Polynomial Curve Systems are Exponentially Decaying

TL;DR

This paper proves that the pull back of a polynomial curve exponentially converges to the attractor, providing an alternative proof for the polynomial case of the finite global attractor conjecture by analyzing curve complexity reduction.

Contribution

It introduces the concepts of quick returns and barrier lakes to analyze curve dynamics, showing exponential complexity decay under polynomial pull back.

Findings

Curve complexity decreases exponentially under polynomial pull back

Provides an alternative proof for the polynomial case of the attractor conjecture

Introduces new combinatorial tools for analyzing polynomial curve dynamics

Abstract

The finite global attractor conjecture for the polynomial case was recently solved by using tree lifting algorithm [1]. It remains unclear how fast the pull back of a curve by a polynomial converges to the attractor.

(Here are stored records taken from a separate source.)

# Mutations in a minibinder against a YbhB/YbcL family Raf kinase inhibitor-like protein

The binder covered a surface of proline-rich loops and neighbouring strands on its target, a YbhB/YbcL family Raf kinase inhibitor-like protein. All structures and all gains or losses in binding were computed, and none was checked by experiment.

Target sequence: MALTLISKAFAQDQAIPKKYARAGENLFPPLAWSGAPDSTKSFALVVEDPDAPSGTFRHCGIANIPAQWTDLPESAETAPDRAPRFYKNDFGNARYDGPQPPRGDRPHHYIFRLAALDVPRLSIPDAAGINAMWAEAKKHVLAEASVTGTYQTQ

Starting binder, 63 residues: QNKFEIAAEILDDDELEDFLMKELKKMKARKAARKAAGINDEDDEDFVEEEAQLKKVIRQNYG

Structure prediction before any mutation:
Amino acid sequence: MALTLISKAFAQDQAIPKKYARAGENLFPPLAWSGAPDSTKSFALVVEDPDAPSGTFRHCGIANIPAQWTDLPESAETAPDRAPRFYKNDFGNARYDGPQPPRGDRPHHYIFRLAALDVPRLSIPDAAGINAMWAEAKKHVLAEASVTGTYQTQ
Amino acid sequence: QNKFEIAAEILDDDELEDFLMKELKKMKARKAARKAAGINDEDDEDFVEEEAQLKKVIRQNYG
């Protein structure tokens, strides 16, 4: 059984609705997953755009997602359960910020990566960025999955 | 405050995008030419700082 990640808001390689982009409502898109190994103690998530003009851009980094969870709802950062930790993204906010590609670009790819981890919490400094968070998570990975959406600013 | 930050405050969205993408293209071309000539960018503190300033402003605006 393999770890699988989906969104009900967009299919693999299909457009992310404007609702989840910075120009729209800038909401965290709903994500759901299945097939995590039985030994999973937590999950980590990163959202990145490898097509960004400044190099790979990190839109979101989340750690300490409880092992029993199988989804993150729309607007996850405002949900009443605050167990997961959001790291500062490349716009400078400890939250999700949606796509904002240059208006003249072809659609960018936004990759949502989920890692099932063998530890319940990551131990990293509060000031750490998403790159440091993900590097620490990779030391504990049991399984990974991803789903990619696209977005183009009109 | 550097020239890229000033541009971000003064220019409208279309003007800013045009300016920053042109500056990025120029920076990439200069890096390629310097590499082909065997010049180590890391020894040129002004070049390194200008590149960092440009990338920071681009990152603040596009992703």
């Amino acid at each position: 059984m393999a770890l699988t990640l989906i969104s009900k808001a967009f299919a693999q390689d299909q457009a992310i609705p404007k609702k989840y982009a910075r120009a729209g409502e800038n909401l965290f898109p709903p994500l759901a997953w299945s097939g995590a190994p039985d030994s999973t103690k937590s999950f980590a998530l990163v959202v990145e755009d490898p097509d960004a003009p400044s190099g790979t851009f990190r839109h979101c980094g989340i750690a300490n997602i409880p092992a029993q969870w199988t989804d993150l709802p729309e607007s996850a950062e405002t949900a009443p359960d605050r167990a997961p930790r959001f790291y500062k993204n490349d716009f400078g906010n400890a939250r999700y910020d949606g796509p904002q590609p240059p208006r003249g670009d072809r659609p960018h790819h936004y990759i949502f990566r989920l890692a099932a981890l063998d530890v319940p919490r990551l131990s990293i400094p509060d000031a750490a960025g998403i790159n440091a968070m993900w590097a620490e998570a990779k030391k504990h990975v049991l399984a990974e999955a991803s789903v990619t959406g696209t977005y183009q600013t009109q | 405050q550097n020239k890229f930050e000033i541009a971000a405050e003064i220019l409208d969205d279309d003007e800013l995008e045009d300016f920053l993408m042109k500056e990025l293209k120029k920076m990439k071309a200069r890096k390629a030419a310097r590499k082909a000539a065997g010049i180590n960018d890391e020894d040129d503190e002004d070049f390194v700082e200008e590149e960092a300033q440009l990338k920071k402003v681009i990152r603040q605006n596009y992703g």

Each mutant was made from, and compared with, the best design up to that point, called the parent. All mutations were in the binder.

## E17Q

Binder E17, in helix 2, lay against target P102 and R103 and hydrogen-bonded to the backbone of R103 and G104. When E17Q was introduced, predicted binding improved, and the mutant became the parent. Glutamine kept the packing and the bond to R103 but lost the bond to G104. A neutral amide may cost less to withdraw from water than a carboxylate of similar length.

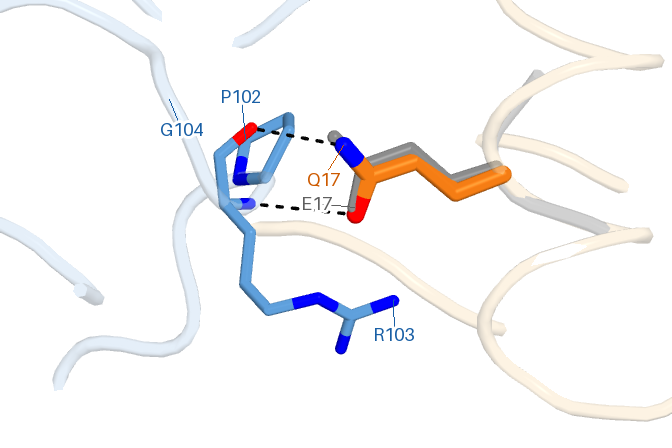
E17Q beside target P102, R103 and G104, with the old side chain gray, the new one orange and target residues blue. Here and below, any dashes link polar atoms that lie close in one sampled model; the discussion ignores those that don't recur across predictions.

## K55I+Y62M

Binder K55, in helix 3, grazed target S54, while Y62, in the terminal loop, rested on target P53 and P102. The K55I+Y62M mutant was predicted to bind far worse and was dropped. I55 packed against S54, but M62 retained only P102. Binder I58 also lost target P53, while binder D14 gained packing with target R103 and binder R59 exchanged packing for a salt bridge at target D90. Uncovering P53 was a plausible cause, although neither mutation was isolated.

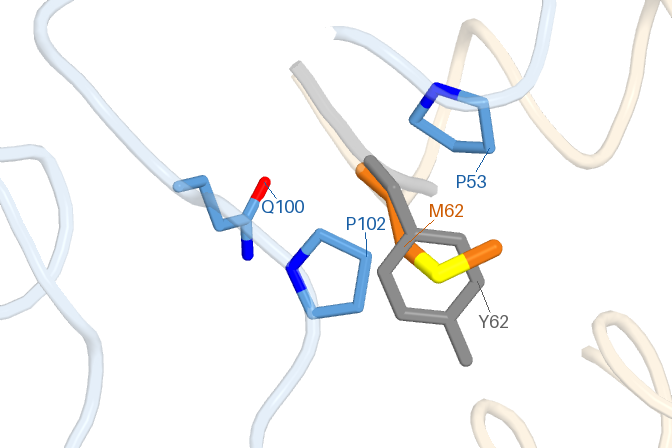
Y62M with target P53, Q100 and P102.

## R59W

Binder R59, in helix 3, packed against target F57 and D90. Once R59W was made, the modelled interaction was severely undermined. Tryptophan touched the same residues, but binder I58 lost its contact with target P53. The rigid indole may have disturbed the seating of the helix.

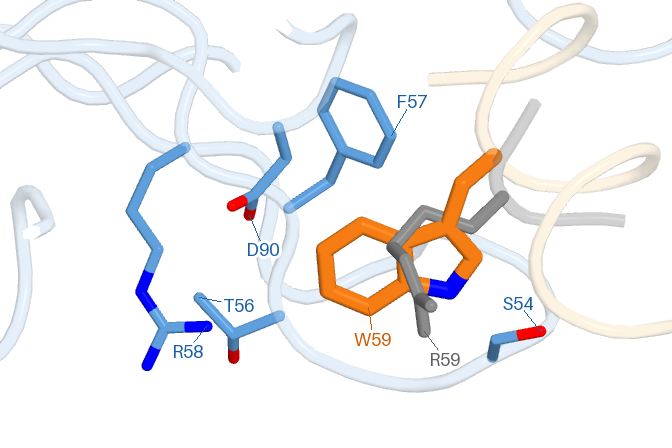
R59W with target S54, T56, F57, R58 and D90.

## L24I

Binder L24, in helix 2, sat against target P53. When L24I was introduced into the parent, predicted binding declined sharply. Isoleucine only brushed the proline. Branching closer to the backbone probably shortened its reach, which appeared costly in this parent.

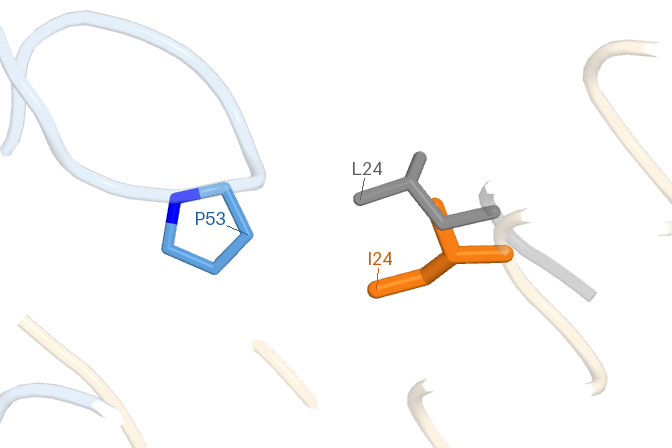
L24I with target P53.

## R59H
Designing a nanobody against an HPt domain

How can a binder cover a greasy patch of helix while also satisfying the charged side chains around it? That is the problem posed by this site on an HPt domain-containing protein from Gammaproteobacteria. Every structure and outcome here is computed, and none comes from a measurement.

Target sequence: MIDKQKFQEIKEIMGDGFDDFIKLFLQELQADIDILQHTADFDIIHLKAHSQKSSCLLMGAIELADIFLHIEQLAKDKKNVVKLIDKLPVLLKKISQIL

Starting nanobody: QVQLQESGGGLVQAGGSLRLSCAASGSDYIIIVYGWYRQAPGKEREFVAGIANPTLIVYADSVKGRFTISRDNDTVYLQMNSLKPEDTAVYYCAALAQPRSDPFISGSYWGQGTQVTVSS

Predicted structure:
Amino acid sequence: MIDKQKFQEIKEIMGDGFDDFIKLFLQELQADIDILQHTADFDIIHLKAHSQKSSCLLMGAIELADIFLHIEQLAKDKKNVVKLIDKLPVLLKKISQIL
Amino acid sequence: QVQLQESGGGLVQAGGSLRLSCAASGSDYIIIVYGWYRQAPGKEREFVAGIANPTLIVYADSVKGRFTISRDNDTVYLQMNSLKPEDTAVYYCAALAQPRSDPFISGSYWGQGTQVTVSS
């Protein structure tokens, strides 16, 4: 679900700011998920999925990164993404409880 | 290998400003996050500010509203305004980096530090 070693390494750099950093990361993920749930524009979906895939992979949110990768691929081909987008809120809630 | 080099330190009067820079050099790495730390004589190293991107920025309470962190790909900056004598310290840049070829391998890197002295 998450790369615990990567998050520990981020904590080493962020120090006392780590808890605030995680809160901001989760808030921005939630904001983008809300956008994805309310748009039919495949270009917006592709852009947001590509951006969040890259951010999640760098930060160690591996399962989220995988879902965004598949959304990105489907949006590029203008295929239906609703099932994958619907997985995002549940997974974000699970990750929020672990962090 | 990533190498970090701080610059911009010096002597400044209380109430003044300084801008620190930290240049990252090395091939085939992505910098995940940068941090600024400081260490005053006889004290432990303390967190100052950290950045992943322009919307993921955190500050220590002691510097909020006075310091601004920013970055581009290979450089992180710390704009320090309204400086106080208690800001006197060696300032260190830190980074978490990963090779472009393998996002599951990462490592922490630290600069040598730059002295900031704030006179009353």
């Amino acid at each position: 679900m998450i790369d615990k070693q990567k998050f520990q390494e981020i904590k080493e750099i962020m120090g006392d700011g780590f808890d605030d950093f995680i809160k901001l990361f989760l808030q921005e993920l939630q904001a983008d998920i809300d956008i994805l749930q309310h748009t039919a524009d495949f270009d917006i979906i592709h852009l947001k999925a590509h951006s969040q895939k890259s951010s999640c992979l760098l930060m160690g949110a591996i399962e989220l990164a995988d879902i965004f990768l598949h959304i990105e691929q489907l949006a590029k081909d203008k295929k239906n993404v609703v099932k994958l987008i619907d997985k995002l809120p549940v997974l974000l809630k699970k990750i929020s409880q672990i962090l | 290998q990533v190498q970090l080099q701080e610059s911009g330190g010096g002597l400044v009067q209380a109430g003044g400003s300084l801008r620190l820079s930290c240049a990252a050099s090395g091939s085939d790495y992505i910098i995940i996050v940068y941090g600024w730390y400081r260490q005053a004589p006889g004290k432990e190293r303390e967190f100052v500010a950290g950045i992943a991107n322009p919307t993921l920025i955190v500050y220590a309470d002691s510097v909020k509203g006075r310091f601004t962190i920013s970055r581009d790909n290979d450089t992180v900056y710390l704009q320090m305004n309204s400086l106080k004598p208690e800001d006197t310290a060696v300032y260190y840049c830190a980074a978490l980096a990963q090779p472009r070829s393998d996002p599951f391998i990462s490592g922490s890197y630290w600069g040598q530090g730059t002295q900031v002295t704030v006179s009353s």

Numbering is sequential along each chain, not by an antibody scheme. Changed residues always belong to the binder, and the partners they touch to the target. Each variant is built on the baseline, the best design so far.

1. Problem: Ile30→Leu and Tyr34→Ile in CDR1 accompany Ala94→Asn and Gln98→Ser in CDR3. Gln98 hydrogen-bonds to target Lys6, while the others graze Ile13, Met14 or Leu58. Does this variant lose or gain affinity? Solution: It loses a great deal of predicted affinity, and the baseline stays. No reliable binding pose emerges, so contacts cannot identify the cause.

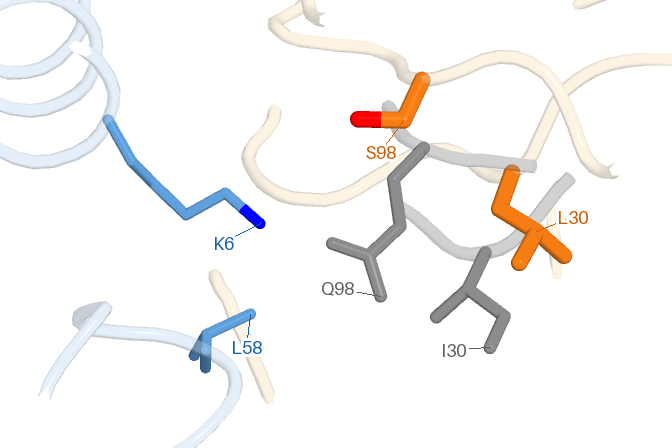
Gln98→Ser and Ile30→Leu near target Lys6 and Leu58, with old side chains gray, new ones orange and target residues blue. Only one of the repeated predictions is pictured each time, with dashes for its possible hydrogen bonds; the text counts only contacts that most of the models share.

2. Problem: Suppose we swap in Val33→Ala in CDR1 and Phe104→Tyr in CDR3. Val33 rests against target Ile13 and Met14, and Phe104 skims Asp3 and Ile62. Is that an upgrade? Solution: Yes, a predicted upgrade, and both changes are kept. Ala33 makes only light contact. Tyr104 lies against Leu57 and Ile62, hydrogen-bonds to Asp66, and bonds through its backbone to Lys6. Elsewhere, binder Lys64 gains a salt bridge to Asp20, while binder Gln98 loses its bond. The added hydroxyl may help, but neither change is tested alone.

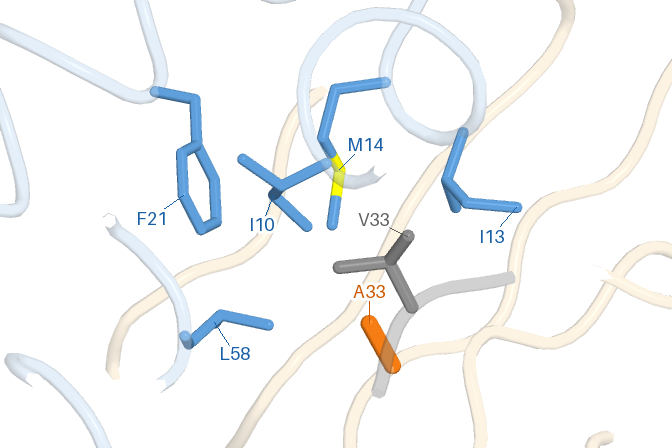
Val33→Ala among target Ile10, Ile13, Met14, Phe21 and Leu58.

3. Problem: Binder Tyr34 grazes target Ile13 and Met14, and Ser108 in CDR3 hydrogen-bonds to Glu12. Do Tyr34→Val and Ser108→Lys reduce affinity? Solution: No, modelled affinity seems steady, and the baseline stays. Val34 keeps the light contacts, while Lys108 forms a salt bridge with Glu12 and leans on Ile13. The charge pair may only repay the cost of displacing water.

In the paper we introduce the ideas of quick returns and barrier lakes to analyze the combinatorial models of curves. These allow us to settle the question by showing that the complexity of a curve is exponentially decreased under the iteration of the pull back by a polynomial, and therefore, the pull back of a curve is exponentially contracted to the attractor. In particular, it gives an alternative proof of the finite global attractor conjecture for the polynomial case.